The original story, written by Ramkumar, was inspired by the gruesome true crimes of Russian serial killer Alexander Spesivtsev who tortured and killed children after luring them to his house with the help of his mother. Known as the Siberian Ripper, he made news in 1996 when he was finally caught and convicted for four of the 19 murders he had confessed to.

 

The end result was an edge-of-the-seat thriller with a Jokeresque villain. But in the remake, this villain is put in a Procrustean bed to fit the bill of an ‘Akshay Kumar movie’.

 

The scenic beauty of the hill station is juxtaposed with the ugly brutalities of the crimes and is shot effectively by Rajeev Ravi. The background score by Julius Packiam, which was one of the highlights of the original and was composed by Ghibran, isn’t impressive.

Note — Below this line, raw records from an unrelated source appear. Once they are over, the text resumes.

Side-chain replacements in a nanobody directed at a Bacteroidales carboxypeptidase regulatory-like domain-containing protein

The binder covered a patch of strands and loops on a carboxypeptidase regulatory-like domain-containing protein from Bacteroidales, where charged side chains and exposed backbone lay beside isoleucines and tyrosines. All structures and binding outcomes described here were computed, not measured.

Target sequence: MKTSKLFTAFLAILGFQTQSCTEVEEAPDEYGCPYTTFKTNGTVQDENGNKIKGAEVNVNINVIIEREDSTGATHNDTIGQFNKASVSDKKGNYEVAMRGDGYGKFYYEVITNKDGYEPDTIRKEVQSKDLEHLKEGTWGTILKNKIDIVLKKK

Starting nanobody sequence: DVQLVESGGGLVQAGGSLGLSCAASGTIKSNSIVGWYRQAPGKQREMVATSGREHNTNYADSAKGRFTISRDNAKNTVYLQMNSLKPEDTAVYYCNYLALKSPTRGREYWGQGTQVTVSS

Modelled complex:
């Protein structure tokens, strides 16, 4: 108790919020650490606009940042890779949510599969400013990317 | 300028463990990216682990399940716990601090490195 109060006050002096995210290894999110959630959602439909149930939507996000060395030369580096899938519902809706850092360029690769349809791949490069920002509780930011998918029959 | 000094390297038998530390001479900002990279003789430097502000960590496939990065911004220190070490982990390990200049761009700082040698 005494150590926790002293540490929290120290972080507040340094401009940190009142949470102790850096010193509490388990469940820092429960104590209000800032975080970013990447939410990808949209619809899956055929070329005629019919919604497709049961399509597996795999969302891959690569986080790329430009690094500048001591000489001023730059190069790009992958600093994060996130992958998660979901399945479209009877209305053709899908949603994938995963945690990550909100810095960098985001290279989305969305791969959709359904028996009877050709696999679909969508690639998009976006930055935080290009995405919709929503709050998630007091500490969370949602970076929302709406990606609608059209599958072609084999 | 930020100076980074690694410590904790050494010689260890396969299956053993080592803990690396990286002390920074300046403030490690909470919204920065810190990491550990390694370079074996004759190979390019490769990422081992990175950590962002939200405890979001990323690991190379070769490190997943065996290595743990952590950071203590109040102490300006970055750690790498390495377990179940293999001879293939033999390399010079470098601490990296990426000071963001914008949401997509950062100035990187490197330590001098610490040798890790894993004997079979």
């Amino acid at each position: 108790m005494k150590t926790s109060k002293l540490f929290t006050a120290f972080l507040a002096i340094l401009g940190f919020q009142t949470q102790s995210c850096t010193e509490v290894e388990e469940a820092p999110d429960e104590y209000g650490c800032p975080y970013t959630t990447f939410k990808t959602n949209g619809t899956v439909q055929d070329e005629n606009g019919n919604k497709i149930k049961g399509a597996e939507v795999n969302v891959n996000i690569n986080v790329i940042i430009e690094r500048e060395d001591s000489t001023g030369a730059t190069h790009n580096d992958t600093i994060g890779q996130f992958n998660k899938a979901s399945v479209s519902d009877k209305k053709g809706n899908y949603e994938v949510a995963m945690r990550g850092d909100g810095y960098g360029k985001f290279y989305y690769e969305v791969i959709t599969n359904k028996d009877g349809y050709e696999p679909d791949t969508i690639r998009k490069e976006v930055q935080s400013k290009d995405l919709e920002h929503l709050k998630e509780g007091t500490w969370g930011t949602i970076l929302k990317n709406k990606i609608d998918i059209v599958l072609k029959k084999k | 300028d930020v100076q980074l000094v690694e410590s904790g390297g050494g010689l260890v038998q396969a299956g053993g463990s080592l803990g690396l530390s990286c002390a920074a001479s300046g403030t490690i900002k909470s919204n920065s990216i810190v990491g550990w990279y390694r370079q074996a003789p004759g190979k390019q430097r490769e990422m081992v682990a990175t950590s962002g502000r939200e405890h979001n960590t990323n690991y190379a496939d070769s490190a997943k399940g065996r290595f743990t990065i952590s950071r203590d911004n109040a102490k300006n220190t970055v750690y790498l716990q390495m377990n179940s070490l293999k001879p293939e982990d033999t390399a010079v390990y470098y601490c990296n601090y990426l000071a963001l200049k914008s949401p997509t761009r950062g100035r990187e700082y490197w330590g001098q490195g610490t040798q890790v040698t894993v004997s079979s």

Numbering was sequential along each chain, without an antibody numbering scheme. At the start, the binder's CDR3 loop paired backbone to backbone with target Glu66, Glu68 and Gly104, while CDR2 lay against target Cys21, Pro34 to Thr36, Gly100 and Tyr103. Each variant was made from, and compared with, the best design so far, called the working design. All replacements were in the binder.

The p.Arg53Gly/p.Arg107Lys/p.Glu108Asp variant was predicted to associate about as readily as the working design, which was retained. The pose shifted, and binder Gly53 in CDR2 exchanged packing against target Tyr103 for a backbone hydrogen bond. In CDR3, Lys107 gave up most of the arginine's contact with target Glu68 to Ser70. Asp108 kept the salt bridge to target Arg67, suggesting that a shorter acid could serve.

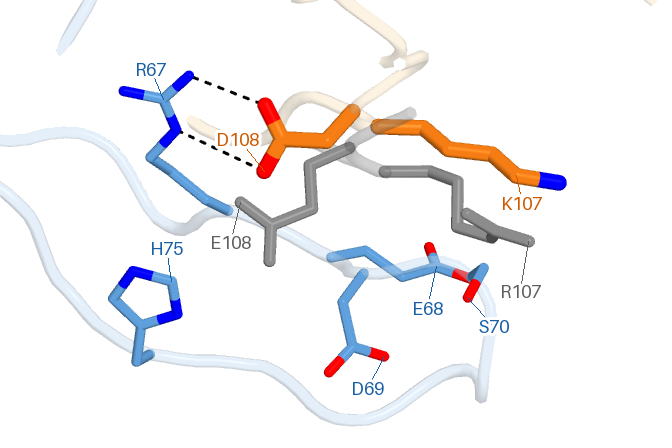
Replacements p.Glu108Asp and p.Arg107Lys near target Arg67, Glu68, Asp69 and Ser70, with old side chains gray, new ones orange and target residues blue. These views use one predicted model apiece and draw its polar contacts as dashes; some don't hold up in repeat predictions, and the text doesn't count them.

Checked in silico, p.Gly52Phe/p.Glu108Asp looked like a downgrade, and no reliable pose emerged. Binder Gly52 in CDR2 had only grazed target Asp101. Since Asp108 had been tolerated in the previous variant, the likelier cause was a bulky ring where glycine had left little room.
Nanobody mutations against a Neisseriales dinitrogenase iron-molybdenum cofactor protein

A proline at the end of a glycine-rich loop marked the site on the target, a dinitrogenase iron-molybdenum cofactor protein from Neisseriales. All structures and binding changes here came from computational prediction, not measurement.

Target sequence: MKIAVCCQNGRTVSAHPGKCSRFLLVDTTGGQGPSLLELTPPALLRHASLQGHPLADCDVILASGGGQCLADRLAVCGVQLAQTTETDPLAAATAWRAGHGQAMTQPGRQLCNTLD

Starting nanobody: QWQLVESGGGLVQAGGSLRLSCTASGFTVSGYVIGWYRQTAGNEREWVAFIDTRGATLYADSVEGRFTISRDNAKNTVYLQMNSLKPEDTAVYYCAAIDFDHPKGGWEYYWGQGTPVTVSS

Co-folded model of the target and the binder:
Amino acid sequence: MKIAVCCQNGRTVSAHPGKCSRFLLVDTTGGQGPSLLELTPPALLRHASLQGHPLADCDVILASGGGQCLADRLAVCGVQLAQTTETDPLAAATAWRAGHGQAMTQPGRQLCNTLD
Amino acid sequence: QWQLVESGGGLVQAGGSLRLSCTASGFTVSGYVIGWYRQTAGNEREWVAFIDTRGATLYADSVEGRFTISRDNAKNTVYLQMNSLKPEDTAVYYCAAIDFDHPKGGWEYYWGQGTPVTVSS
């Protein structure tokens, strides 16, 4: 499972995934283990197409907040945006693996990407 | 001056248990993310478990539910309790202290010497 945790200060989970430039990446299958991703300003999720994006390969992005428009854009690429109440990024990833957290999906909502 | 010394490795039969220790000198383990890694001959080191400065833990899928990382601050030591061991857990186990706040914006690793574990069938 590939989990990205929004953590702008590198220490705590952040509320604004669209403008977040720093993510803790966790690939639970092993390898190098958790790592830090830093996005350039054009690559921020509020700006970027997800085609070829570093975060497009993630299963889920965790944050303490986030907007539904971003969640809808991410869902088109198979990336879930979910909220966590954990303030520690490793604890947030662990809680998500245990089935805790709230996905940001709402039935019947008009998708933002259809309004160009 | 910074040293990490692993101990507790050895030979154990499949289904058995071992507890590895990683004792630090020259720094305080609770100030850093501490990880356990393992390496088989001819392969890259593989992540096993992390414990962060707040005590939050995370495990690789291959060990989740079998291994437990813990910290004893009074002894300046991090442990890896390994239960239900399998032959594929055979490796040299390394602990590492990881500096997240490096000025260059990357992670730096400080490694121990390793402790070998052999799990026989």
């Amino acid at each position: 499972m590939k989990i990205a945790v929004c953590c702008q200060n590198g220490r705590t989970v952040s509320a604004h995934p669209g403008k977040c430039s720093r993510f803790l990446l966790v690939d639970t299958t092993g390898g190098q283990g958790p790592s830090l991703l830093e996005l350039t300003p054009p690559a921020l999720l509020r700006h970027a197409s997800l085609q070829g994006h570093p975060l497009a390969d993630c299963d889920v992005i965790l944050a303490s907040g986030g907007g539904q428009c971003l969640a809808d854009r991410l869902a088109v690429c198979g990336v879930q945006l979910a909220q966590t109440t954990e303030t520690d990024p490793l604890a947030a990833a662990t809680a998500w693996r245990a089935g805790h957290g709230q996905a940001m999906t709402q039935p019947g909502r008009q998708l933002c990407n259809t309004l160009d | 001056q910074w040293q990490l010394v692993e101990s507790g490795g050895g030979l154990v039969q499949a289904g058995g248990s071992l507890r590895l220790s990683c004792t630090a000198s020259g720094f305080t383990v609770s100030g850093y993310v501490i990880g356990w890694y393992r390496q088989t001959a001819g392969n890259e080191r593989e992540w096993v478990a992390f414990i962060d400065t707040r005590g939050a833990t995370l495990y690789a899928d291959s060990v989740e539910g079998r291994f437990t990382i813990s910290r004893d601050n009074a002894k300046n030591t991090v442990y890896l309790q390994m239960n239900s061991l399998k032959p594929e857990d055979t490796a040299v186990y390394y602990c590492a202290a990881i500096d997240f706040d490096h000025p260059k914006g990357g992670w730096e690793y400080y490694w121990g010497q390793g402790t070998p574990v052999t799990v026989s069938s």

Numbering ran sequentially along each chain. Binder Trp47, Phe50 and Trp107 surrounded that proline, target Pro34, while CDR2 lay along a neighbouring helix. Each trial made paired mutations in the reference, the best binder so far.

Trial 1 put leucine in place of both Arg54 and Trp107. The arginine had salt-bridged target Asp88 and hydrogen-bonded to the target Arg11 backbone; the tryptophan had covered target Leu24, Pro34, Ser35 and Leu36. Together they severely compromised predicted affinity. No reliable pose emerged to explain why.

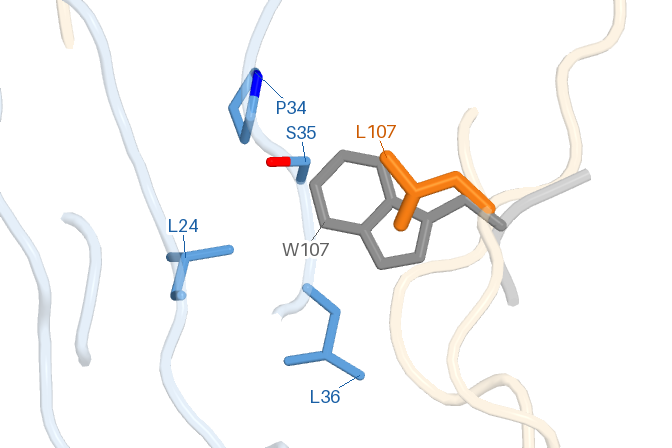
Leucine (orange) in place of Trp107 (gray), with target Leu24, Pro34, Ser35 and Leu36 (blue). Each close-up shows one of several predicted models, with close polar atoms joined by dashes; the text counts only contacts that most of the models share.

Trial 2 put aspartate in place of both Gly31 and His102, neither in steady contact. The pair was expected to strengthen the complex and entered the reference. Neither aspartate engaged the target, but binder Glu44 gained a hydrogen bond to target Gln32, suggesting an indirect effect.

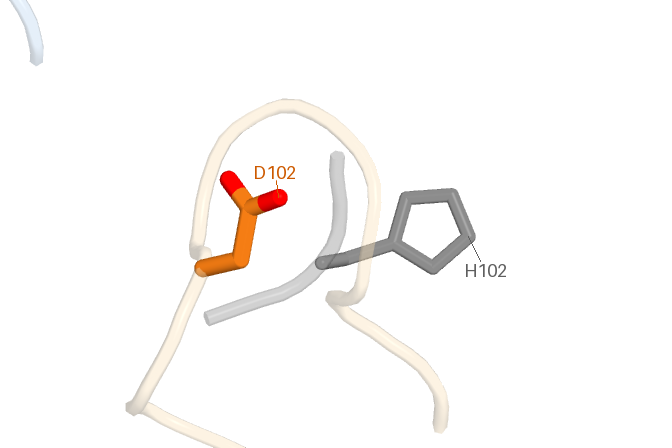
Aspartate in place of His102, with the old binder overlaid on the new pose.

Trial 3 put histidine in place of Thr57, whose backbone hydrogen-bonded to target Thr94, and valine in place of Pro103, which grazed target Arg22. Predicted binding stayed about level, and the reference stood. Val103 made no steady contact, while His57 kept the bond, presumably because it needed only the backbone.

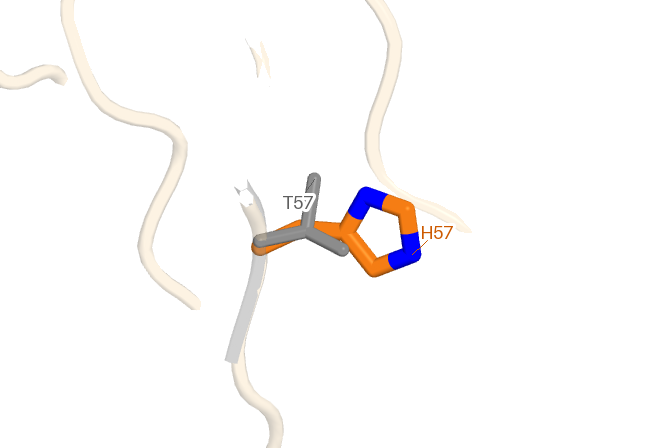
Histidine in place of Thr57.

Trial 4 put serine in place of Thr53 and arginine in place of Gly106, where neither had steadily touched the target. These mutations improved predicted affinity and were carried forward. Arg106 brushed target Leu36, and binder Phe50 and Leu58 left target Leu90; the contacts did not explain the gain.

Then there are a few loo-break songs but since the movie is not released in the theatres, serves no purpose.

 

There are parts reminiscent of movies like The Shining and Psycho, but the movie doesn’t deserve a mention along with these classics, and hence won’t delve into that.

 

 

It is also a film that has an Alzheimer’s patient used for laughs (also the misogyny), there are multiple characters who are hearing impaired and the hearing aids are used as a plot device, a person with Werner syndrome, who is also from an Anglo-Indian family (a double whammy in our society) is made into an easy villain, the child molestations are shown with zero sensitivity, there are unnecessary and elaborate descriptions of brutality, but these problems don’t really impact you that much simply because you are never really invested in anything that is going on in this film.